Whenever possible, each provision of this Agreement shall be interpreted in such manner as to be effective and valid under applicable law, but if any provision of this Agreement is held to be invalid, illegal or unenforceable in any respect under applicable law or rule in any jurisdiction, such invalidity, illegality or unenforceability shall not affect the validity, legality or enforceability of any other provision of this Agreement or the validity, legality or enforceability of such provision in any other jurisdiction, but this Agreement shall be reformed, construed and enforced in such jurisdiction as if such invalid, illegal or unenforceable provision had never been contained herein.

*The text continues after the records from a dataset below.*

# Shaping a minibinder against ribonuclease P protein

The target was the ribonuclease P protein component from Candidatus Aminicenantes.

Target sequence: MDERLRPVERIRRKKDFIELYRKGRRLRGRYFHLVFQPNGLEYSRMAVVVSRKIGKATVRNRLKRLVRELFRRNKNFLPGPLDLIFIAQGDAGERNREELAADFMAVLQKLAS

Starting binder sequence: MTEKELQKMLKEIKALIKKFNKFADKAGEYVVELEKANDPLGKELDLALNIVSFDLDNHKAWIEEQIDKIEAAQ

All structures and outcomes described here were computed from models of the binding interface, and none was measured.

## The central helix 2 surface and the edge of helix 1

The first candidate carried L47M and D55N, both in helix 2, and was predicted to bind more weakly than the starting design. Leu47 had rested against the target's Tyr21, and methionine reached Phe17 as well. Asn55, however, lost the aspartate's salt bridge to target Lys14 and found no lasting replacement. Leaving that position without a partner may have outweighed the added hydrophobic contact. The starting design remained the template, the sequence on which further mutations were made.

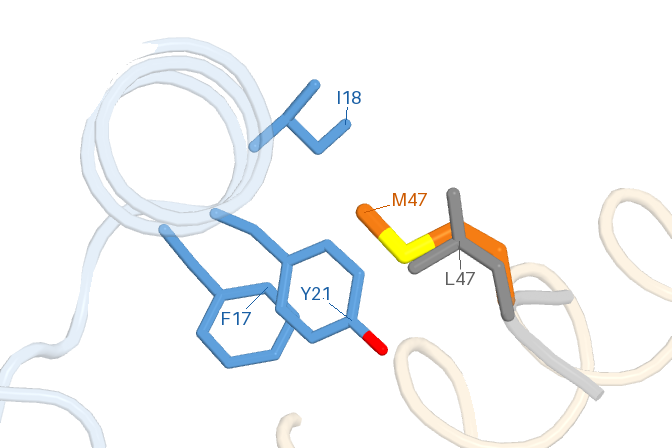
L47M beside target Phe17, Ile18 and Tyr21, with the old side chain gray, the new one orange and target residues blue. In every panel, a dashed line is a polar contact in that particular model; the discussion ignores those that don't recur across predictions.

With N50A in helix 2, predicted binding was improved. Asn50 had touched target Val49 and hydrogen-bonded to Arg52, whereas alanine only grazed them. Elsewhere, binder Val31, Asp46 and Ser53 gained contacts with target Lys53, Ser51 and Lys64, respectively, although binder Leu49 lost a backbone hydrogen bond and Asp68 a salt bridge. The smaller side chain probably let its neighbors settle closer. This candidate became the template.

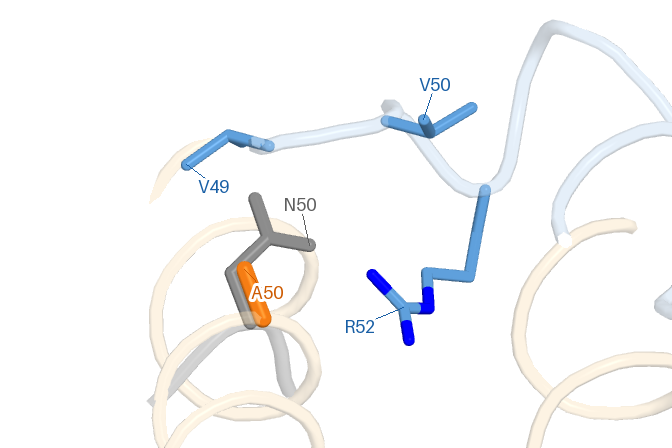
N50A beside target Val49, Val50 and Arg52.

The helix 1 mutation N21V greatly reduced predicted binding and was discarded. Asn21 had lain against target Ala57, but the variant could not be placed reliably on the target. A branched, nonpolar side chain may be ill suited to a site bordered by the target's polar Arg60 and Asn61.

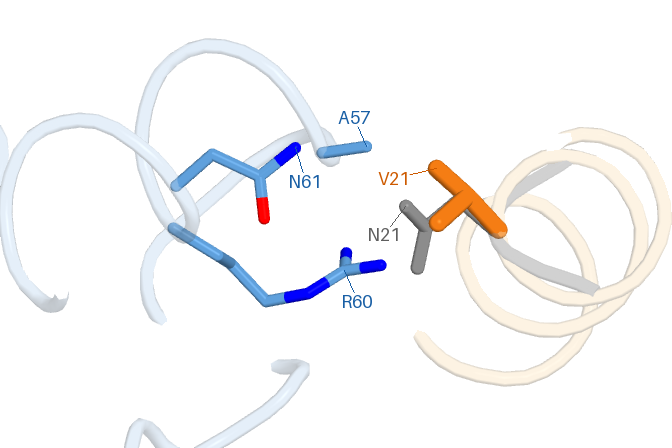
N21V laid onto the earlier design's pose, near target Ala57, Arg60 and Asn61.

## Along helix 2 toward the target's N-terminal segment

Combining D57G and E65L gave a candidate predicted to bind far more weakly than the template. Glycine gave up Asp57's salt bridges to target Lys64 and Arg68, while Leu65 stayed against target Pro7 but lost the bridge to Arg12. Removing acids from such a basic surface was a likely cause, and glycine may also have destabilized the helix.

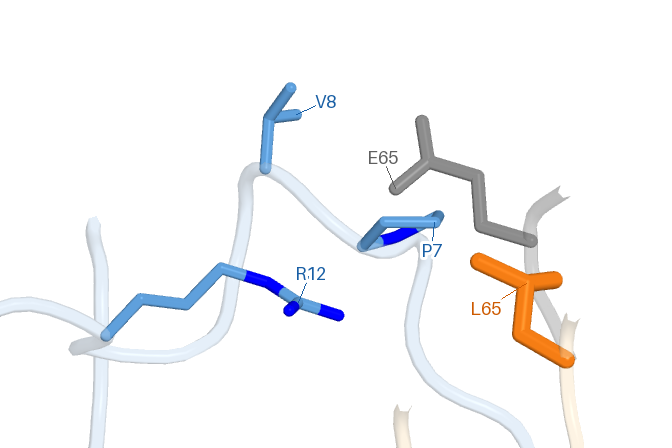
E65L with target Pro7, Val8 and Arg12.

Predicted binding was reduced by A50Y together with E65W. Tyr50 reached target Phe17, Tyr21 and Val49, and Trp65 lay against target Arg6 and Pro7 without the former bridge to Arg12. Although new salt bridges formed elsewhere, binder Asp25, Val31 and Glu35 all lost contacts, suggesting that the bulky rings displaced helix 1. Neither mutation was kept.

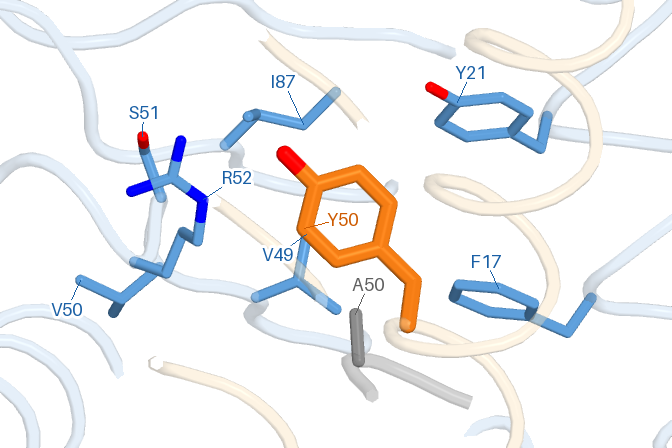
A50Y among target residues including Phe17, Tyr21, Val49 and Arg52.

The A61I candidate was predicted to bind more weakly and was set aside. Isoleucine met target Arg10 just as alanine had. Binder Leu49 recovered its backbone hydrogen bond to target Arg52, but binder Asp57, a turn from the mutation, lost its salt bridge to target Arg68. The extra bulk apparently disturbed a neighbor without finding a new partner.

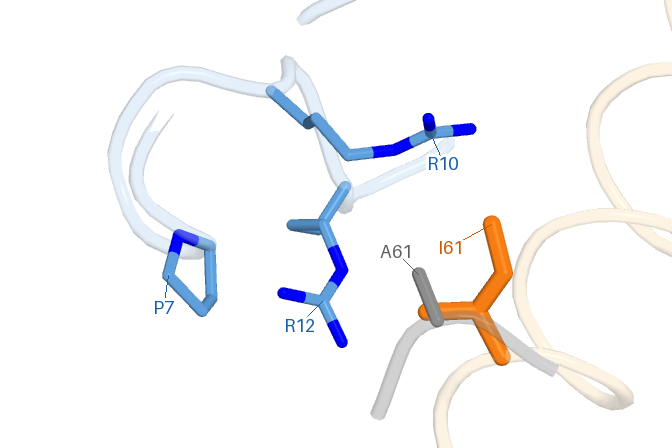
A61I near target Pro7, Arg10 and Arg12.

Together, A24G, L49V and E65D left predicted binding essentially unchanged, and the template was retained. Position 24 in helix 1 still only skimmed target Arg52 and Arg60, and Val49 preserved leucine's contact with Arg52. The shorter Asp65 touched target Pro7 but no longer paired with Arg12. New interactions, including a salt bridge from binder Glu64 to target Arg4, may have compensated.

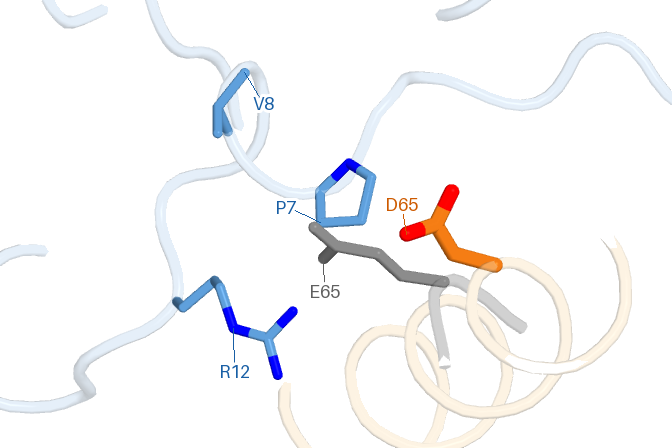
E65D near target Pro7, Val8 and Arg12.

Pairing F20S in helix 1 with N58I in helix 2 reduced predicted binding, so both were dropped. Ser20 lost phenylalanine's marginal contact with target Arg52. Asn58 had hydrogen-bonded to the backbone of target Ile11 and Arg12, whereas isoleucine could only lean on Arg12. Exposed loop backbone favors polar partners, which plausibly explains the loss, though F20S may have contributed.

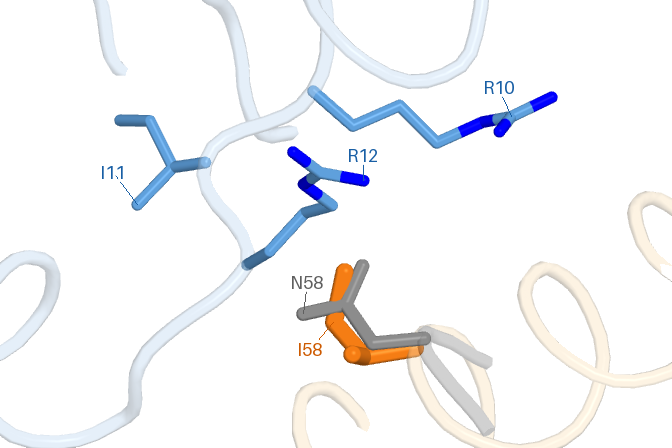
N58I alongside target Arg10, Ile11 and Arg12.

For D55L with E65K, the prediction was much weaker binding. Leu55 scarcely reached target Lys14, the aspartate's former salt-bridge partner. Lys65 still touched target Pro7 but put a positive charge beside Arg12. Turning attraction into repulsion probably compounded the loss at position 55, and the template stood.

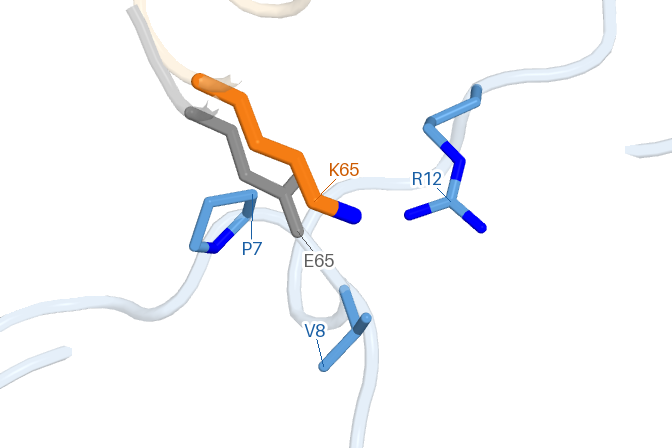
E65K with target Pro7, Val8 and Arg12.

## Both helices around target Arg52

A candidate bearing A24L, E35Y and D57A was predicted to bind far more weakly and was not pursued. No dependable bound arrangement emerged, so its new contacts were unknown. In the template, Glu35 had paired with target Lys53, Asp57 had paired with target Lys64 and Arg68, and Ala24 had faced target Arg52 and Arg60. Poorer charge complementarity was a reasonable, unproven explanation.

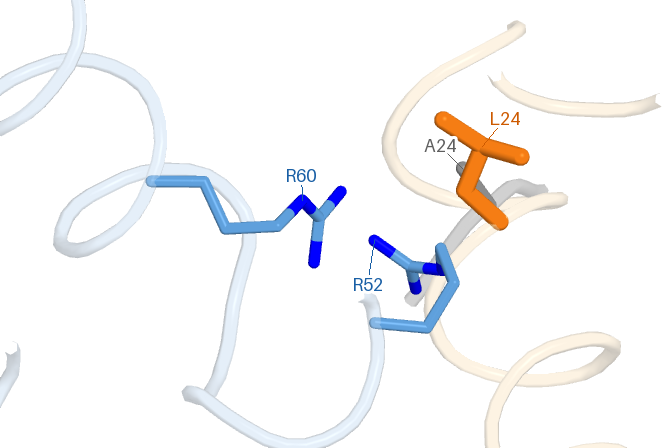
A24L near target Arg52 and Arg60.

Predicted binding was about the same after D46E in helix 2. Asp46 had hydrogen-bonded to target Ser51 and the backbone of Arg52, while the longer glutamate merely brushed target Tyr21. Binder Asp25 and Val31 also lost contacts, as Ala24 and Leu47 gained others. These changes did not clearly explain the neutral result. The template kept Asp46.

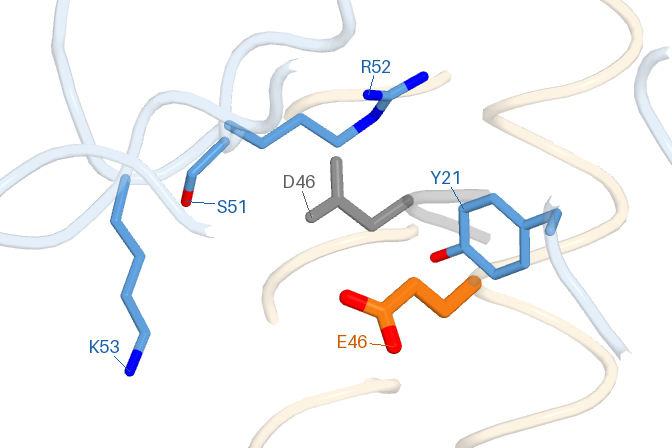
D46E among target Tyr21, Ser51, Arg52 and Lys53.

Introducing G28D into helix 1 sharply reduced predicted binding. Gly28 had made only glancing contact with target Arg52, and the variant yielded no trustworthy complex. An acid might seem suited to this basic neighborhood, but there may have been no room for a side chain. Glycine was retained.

The rule that a contract is to be construed against the party drafting the contract is hereby expressly waived by the parties and shall have no applicability in construing this Agreement or the terms hereof. Any headings and captions used herein are only for convenience and shall not affect the construction or interpretation of this Agreement.
18. SURVIVAL
The obligations contained in Section 4 through Section 21 and any other provision that by its terms is intended to survive the termination of this Agreement and the termination of the Executive’s employment hereunder, shall survive and be fully enforceable after the termination of this Agreement and the termination of Executive’s employment with the Company for any reason and regardless of whether initiated by the Company or Executive.
19. GOVERNING LAW
All issues concerning the enforceability, validity, and binding effect of this Agreement shall be governed by and construed in accordance with the laws of Florida without giving effect to any choice of law or conflict of law provision or rule (whether of Florida or any other jurisdiction) that would cause the application of the law of any jurisdiction other than Florida.
21. COUNTERPARTS
This Agreement may be executed in more than one counterpart in wet ink or by electronic signature, each of which shall be deemed an original, but all of which together shall constitute but one and the same instrument. A signed copy of this Agreement delivered by facsimile, e-mail or other means of electronic transmission shall be deemed to have the same legal effect as delivery of an original signed copy of this Agreement.
[Signature Page Follows]
IN WITNESS WHEREOF, THE PARTIES HAVE EXECUTED THIS AGREEMENT AS OF THE DATE WRITTEN ABOVE.
VOXX INTERNATIONAL CORPORATION
By: /s/ Patrick M. Lavelle
Patrick M. Lavelle, CEO
/s/ Beat Kahli
Beat Kahli
SCHEDULE A
DESIGNATED DUTIES AND SHARED RESPONSIBILITIES
Pat Lavelle:
Beat Kahli:
In the event of a disagreement or dispute with respect to the above roles other than day-to-day operations, the decision of the full Board shall govern.